NEW DELHI: The Supreme Court on Thursday asked whether anyone can raise the issue of deaths along the border and seek votes for a particular party.
The question was among several raised during a day-long hearing to revisit its two-decade-old ‘Hindutva’ judgement. Referring to the terms “national symbols” and “national emblem” in the Representation of the People (RP) Act, a seven-judge Constitution bench, headed by Chief Justice T S Thakur, said nobody could be allowed to use them to garner votes in the elections.
“Anybody can seek votes on the ground of national flag and national emblem and say that people are dying on the borders and so vote for a particular party. Can it be permitted,” asked the bench.

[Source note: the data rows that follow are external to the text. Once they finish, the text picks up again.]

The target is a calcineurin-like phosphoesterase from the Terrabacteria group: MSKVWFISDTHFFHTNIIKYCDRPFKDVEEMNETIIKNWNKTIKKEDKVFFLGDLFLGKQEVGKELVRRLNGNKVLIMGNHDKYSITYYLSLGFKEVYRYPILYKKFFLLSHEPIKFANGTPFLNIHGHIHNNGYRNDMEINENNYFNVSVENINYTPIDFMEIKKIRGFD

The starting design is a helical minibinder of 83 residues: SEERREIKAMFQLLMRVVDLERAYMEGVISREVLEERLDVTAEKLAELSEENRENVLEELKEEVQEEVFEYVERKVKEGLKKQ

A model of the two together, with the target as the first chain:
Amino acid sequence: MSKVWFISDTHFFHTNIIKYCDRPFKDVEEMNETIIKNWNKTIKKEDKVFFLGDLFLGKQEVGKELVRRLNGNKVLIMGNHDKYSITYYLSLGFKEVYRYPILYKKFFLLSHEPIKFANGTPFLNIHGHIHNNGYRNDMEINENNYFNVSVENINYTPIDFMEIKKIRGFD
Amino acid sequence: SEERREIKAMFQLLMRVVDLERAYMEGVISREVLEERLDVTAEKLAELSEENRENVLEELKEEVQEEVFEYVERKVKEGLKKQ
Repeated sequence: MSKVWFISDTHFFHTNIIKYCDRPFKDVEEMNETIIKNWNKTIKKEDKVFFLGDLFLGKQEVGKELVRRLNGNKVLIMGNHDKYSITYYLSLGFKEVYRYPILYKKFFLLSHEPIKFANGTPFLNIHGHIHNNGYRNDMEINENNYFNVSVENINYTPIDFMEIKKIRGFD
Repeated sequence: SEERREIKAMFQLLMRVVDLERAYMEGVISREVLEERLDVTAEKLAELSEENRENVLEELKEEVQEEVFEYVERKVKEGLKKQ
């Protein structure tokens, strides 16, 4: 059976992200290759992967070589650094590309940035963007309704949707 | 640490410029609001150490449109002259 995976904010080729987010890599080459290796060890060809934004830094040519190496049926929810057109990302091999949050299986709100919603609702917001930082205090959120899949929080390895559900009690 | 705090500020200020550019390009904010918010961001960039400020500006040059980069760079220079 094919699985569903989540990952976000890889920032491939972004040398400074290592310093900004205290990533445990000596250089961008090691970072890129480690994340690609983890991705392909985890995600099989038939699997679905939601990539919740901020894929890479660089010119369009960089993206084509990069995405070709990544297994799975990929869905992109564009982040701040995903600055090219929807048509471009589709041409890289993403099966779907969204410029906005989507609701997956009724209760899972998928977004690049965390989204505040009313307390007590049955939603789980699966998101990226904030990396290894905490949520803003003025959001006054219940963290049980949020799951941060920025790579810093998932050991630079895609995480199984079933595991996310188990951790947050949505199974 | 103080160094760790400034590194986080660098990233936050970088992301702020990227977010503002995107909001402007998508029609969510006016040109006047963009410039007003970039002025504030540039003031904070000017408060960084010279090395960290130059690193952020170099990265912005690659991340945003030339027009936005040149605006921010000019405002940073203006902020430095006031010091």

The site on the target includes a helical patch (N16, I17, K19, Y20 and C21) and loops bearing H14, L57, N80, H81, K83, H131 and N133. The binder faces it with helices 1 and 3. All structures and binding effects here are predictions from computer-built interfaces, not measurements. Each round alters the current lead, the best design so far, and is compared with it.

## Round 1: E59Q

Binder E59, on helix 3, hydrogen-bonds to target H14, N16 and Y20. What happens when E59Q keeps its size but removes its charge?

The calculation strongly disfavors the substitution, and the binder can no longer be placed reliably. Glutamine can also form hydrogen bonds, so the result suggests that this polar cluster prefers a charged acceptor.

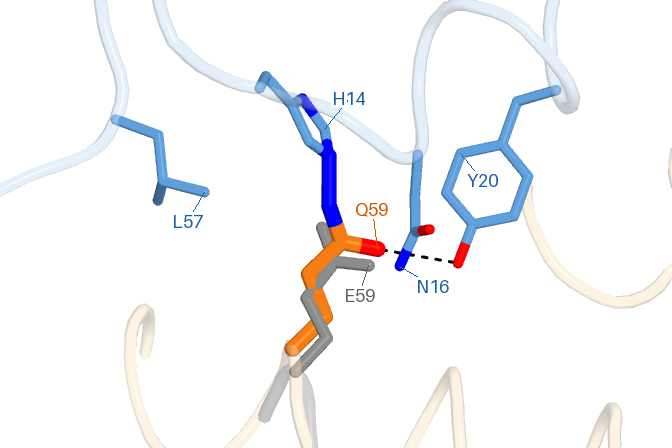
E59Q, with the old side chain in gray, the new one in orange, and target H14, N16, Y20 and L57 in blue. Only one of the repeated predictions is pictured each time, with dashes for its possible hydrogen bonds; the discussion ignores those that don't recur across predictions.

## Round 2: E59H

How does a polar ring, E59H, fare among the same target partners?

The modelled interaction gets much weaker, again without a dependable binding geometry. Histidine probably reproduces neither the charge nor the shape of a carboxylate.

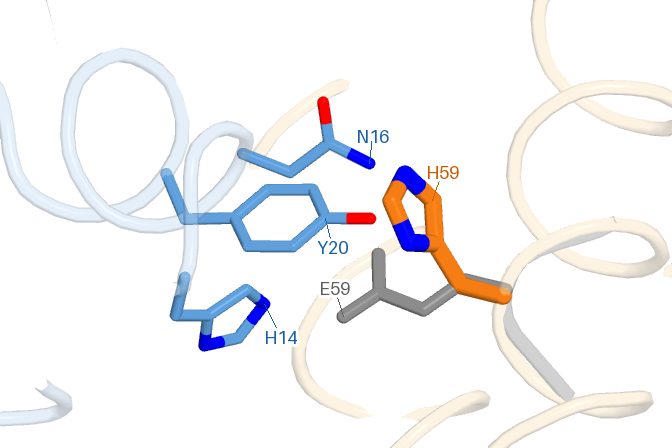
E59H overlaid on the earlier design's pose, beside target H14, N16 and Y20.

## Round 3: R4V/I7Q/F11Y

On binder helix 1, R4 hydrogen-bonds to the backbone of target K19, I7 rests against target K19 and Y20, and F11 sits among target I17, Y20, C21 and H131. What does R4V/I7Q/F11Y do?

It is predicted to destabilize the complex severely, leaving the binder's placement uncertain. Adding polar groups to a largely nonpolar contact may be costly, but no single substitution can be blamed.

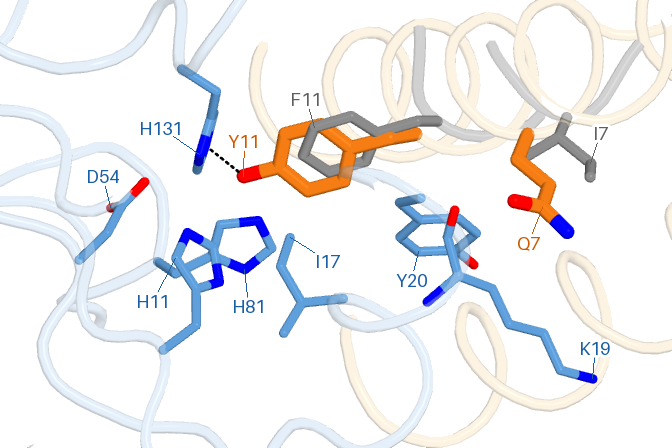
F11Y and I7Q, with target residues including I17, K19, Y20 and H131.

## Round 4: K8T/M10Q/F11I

“This is specifically proscribed under this provision,” senior advocate Shyam Divan said. The hearing also saw the bench observing that Parliament has consciously “widened” the scope of the term “corrupt practices” in the poll law to curb “separatist and communal” tendencies.
“What is most significant in the present clause is that Parliament thought of widening the scope of ‘corrupt practices’ to curb separatist and communal tendencies during elections,” the bench said.
The bench then raised a hypothetical question and asked if a ‘Sikh granthi’ seeks votes for a particular Hindu candidate, can it be said that this appeal “falls foul” of the provision in question. It may not amount to “corrupt practice” under the specific section of the RP Act, Divan responded.